Was that an indication of their thinking? No suggestion of foul play, just a tragic freak accident.
Earlier that day, Detective Malwitz had implied as much. His questioning of Tom had been perfunctory and he’d said more than once that they were just following procedure.
Now, he wondered how seriously Malwitz had taken his call about Libbie’s past. The detective said he was searching their databases for anything they had on her, but would his investigations go any further than that?
Thinking about it, he hadn’t really given the detective much to go on. Plenty that pointed to Libbie having some kind of vendetta against him, but nothing that suggested involvement in anything criminal.

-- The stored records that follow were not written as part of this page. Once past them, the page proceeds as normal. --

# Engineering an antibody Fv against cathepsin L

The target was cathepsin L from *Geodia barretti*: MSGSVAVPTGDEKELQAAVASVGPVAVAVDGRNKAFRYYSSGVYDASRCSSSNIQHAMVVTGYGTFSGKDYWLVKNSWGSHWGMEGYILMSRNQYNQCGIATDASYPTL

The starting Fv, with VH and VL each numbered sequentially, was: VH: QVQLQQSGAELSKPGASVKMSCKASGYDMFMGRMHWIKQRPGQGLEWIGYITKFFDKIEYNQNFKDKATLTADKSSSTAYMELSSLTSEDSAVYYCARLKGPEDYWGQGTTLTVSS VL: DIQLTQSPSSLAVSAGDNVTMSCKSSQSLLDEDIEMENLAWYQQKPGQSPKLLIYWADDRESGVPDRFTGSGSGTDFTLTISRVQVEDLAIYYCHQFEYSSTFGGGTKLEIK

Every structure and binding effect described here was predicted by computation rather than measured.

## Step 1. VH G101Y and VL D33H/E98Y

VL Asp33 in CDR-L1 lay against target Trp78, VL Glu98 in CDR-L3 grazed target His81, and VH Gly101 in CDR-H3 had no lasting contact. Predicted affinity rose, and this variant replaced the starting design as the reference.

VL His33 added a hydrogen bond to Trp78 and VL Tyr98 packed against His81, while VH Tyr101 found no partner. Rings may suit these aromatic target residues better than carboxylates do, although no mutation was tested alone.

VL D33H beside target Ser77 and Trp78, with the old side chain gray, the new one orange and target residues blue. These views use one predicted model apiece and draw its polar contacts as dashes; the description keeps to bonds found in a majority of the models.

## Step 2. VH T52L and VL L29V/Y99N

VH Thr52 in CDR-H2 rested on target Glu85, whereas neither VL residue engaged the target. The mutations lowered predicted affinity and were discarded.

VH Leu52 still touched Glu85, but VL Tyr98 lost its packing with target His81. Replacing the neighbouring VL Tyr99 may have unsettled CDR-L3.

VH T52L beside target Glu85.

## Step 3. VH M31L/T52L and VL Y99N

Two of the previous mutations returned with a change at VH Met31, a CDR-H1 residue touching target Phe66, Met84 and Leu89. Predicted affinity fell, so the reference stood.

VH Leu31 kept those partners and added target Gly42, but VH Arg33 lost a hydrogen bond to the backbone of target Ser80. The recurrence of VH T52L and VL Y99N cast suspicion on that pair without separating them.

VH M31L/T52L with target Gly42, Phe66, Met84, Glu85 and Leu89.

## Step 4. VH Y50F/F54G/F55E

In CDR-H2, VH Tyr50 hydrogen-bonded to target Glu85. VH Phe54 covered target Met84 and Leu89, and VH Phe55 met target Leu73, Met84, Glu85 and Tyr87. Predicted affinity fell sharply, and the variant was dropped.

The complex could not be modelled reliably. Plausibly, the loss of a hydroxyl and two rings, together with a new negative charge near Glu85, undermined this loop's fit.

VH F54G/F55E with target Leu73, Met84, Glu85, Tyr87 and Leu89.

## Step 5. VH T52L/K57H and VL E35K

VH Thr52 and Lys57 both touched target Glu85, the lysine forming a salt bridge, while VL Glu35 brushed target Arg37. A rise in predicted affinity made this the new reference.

Malwitz had been humoring him, no more than that.
He pulled up on the gravel in front of the house.
Climbing out, he pulled his jacket tighter around himself. The rain had eased now, but the wind was cold.
He went to the corner of the building. Odd to think that this was where Walter had met his end. The place would be changed forever. There would not be a single time either he or Alice walked past this spot and didn’t think of Walter.
The basement apartment was in complete darkness.
She might be asleep in there, of course. It was late enough now that someone might reasonably have gone to bed. There was no sign of her Toyota, though.
He turned away, went back around to the porch, and let himself into the house.
Malwitz had said they should stay away from home tonight while he did some digging. Right now, that suited Tom. He didn’t want to be here alone.
He went upstairs and filled an overnight bag. A change of clothes, some toiletries. Some meds for Alice in case the hospital discharged her early tomorrow and they still had to stay away.